Gemini Man (2019): English Movie
Duration: 1 hour 57 minutes, Genre: Mystery, Action, Suspense, and Sci-Fi
Rated: PG-13 (for violence and action throughout, and brief strong language)
The older version of a hit-man being chased by his younger version forms the format of the narration of this flick directed by Ang Lee.
It is worth noting that the film’s storyboard was under making for nearly 2 decades while a busload of stars as Harrison Ford, Mel Gibson, Clint East Wood, Arnold Schwarzenegger, Sylvester Stallone, Sean Connery etc were considered to play the lead(s)!
The film which was premiered at the Zurich Film Festival with Will Smith as the protagonist!

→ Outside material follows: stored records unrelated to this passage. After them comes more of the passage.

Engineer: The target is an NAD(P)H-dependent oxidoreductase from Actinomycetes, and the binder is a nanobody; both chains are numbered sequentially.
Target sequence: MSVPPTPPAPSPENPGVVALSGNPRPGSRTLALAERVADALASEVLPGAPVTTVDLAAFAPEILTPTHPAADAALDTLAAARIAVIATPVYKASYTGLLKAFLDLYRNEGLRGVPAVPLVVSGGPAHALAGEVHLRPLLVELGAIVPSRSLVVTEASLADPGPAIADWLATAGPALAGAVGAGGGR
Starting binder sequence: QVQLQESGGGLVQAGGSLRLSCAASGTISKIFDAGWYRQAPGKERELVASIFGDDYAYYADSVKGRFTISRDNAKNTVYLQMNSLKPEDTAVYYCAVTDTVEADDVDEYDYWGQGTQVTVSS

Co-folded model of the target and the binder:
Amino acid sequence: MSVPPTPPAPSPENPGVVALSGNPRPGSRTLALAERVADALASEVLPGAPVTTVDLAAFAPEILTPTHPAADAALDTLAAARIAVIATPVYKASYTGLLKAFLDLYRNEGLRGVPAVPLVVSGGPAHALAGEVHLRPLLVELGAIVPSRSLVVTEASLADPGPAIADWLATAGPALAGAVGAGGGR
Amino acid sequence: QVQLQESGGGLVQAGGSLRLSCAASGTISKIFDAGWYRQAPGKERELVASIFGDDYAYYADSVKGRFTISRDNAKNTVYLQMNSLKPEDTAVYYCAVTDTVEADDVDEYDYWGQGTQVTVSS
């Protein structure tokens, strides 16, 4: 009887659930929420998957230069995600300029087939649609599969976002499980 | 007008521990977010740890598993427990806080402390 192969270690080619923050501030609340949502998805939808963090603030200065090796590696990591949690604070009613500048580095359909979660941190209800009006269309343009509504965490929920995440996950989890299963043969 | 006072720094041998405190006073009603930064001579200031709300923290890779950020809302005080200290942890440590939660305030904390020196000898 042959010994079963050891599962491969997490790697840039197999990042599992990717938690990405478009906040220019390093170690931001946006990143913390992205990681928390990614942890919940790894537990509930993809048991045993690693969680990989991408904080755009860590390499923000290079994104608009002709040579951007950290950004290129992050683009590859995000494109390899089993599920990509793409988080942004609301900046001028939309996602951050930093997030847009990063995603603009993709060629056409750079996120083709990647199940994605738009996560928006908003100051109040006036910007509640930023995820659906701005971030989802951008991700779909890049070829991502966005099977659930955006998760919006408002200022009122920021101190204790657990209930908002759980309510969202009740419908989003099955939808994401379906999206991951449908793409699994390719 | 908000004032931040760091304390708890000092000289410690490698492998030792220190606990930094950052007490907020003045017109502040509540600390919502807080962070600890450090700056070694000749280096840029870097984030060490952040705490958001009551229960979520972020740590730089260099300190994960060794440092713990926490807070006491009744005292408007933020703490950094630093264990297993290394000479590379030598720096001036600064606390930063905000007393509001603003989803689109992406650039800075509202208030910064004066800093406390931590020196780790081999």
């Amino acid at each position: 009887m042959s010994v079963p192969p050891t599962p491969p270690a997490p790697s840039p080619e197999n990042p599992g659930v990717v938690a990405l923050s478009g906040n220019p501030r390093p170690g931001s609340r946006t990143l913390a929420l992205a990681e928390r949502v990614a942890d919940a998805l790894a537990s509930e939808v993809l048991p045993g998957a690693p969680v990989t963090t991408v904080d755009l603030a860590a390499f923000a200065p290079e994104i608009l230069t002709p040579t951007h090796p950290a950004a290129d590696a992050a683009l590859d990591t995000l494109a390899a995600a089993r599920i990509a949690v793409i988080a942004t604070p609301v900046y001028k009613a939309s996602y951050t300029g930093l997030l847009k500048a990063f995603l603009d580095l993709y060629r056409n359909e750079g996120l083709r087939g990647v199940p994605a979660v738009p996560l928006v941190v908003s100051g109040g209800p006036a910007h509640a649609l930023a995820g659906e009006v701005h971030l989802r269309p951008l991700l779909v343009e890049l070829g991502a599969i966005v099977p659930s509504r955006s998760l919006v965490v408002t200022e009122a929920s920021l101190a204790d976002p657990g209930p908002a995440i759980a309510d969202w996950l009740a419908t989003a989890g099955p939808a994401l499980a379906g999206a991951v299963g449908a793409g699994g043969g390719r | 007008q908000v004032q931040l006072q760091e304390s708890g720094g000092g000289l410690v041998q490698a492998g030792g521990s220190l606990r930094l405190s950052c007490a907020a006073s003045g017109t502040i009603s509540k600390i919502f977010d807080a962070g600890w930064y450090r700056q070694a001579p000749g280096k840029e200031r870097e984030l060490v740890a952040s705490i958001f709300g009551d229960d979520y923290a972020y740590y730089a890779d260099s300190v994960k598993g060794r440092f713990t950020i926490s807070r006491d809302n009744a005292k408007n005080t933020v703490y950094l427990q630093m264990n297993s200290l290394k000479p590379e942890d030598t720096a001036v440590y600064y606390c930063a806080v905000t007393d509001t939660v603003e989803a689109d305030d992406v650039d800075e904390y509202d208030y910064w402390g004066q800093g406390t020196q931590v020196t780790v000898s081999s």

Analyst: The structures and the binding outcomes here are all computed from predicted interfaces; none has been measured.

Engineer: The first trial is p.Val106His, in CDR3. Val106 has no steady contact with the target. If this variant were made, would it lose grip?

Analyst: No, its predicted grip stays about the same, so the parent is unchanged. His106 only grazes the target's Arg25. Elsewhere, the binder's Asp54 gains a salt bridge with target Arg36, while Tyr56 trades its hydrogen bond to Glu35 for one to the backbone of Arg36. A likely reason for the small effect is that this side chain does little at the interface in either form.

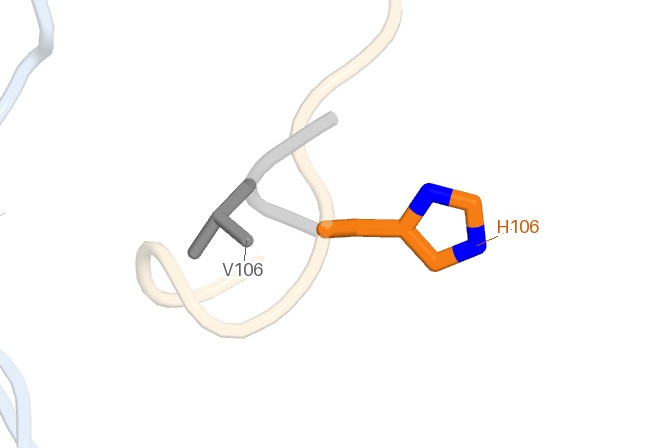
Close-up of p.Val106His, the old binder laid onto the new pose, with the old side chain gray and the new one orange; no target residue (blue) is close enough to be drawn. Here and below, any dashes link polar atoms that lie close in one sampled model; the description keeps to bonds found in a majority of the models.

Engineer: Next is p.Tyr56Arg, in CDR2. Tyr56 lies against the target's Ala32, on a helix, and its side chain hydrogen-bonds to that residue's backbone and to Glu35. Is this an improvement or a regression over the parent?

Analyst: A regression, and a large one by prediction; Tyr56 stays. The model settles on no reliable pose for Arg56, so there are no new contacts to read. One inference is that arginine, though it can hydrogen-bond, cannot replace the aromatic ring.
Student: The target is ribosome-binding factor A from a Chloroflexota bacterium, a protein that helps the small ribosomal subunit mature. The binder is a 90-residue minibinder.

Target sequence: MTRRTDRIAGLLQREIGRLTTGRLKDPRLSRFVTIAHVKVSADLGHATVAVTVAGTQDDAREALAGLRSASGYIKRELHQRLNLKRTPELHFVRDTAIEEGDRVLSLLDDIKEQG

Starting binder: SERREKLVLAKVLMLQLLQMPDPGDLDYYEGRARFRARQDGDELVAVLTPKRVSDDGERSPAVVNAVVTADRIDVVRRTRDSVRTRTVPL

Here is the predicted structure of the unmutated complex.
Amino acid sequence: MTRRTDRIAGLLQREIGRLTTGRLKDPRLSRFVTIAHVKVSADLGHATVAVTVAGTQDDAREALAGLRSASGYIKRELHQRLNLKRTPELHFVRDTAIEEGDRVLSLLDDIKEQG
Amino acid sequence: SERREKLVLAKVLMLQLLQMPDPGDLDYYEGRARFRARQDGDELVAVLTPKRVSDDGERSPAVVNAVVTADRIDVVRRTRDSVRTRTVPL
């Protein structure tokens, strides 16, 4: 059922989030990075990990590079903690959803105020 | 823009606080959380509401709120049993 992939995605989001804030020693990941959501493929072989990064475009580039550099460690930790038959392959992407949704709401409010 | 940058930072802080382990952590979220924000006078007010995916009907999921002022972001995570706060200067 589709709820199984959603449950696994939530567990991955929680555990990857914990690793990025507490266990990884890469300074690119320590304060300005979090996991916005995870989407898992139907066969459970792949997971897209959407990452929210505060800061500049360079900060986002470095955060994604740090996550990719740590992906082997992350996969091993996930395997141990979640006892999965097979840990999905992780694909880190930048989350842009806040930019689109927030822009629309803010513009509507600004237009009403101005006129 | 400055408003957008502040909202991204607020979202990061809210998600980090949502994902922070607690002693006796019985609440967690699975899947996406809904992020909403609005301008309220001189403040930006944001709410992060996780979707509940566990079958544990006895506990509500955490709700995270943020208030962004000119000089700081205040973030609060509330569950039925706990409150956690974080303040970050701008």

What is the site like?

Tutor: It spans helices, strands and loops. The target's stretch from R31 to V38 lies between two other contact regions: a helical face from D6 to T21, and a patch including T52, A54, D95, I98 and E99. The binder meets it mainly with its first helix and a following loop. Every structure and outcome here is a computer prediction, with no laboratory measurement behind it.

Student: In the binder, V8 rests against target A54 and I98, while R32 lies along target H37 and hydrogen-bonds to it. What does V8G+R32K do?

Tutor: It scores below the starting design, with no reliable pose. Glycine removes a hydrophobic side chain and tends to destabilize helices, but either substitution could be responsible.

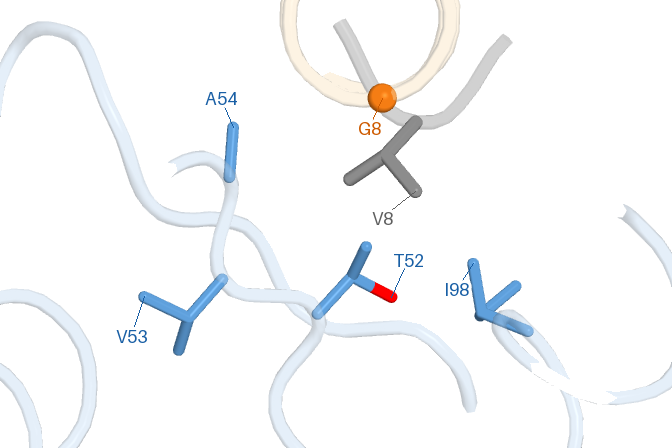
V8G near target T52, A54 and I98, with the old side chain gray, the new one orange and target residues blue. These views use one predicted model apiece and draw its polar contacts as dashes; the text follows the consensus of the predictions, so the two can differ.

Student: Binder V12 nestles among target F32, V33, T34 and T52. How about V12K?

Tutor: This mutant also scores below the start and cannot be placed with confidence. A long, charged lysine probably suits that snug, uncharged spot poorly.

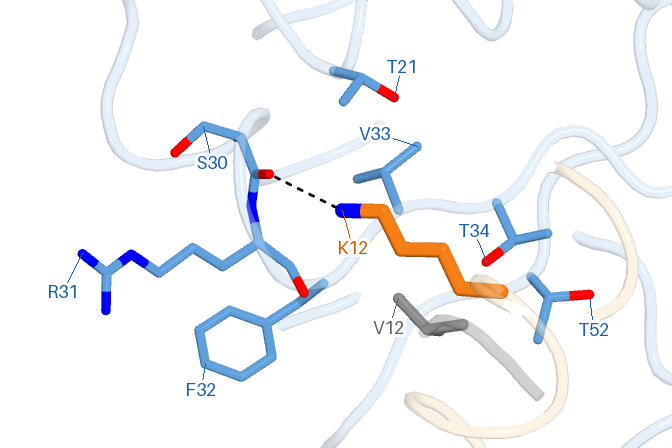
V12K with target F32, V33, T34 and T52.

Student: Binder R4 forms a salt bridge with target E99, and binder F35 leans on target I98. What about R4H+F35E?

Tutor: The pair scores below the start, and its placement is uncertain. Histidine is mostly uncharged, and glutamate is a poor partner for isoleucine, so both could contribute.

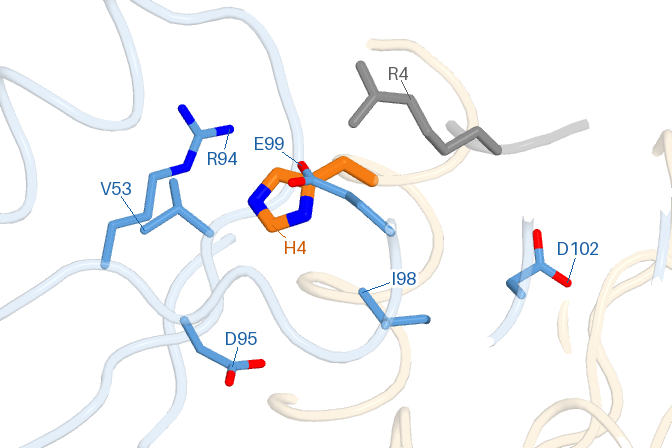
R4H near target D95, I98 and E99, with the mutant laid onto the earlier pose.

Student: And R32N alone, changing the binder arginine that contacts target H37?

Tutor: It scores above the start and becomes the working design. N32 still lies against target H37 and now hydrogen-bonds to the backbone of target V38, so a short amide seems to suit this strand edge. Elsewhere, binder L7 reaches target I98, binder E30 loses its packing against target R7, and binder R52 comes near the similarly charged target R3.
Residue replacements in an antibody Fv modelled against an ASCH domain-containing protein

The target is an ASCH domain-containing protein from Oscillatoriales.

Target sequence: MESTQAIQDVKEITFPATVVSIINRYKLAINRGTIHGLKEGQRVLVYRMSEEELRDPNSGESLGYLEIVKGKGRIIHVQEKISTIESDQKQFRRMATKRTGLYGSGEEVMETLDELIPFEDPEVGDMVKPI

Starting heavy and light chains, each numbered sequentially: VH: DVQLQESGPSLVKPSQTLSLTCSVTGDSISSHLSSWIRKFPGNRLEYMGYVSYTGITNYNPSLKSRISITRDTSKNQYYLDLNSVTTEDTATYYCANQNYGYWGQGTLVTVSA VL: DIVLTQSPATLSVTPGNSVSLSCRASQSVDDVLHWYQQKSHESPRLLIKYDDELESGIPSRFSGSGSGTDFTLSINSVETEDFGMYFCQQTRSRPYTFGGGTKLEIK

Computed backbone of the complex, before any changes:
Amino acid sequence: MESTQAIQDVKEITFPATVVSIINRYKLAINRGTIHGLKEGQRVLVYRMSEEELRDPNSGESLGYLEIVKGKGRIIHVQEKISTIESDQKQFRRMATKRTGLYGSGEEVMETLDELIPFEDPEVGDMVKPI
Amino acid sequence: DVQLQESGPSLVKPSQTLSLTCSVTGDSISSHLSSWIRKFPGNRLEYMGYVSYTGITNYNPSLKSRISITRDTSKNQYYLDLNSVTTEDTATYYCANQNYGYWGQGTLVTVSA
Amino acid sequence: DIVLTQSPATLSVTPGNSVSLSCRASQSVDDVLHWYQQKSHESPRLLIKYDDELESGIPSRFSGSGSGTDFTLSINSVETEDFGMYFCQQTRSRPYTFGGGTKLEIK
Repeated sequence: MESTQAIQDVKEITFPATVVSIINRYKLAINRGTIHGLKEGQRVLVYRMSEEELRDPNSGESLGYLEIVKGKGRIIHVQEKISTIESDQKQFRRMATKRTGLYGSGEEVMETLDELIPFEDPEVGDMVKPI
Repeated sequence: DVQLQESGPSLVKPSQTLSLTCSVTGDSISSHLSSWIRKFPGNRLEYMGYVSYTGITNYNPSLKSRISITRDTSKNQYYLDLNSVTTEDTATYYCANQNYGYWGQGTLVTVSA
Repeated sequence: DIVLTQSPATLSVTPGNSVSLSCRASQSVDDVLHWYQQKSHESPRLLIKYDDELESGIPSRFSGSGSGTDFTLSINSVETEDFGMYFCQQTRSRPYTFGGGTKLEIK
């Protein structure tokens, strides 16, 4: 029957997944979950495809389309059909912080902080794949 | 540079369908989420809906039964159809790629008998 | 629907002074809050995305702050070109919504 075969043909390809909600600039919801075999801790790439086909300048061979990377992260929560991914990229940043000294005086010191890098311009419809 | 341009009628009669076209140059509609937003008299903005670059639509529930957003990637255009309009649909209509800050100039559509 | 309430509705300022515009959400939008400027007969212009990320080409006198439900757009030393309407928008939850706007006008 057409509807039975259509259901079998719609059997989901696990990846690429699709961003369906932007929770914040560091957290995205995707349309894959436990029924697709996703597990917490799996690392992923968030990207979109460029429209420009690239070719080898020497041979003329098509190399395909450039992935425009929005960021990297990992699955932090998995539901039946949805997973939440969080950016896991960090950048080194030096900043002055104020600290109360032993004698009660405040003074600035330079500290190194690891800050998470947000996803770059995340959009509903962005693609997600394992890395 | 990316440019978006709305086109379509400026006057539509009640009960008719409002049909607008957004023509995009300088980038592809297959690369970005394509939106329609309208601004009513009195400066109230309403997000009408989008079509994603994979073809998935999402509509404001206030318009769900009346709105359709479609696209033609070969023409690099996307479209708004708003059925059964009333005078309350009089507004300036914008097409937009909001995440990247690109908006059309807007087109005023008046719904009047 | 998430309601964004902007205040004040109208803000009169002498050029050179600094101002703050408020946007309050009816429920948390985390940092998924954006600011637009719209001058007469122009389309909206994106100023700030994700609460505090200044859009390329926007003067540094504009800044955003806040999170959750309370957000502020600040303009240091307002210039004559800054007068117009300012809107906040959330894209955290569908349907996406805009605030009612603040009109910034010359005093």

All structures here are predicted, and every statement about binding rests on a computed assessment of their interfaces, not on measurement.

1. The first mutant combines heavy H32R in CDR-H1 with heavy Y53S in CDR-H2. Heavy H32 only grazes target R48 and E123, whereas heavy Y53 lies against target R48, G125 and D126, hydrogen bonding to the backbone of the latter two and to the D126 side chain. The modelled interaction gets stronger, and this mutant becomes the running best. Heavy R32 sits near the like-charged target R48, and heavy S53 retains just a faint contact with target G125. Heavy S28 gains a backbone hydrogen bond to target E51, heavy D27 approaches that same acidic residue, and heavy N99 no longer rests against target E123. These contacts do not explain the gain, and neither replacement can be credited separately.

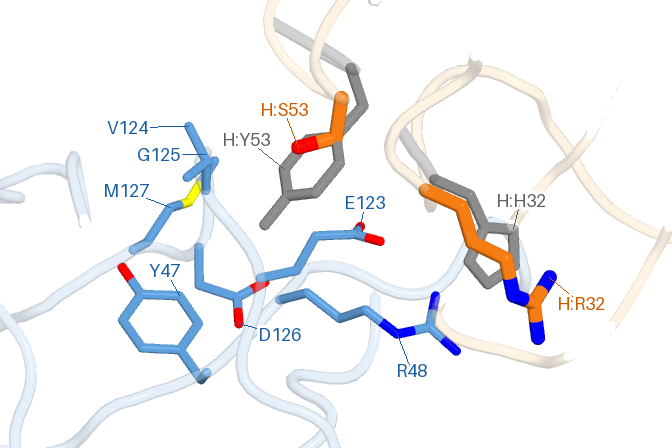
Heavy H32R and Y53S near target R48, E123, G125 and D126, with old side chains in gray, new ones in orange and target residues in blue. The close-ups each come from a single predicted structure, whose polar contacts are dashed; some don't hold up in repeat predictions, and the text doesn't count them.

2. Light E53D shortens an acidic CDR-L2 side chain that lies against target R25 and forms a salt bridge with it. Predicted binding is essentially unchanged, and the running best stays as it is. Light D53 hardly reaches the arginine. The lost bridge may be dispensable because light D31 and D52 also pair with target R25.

Smith plays Henry Brogan a highly-skilled assassin who has been in the trade for quite a long time that too successfully! Of late, he has been contemplating retirement after coming to a conclusion that enough is enough!
Just about that time, he also finds out that his own department is corrupt-laden & he is not in the favour of one but many of his colleagues!
Not before long he realises that a hit-man has been let loose with the sole objective of hunting him down! To his greatest shock, he is taken aback to know that the hit-man is easily predicting his moves & hence is always ahead of him!
Brogan soon finds out that the hit-man is deadlier than him & is none other than the younger version of his own-self!
He is now pitted against a fierce battle with a ‘Junior’ who has age at his favour while being more skilled & talented!
Needless to mention, Ang Lee in staging & executing action sequences & the film sizzles with such scenes.
Even the technology of de-ageing is intact in the screenplay but somewhere somehow something is missing & hence the film doesn’t exactly get rounded up in proper shape, leaving much to be desired, finally!
Themes involving cloning has been attempted earlier a number of times but there is nothing new or novel here!
Another demeaning feature is the fact is that the plot is predictable & evidently no effort has obviously gone in to make it different!
Will Smith is adequate but fails to fill the bill appropriately!
Clive Owen as his Boss creates a flutter.
Well-timed humour has always been Smith’s USP but why the makers haven’t thought of infusing humour into the otherwise dull script is a mystery!
Can be visited one for the sake of Smith & Lee!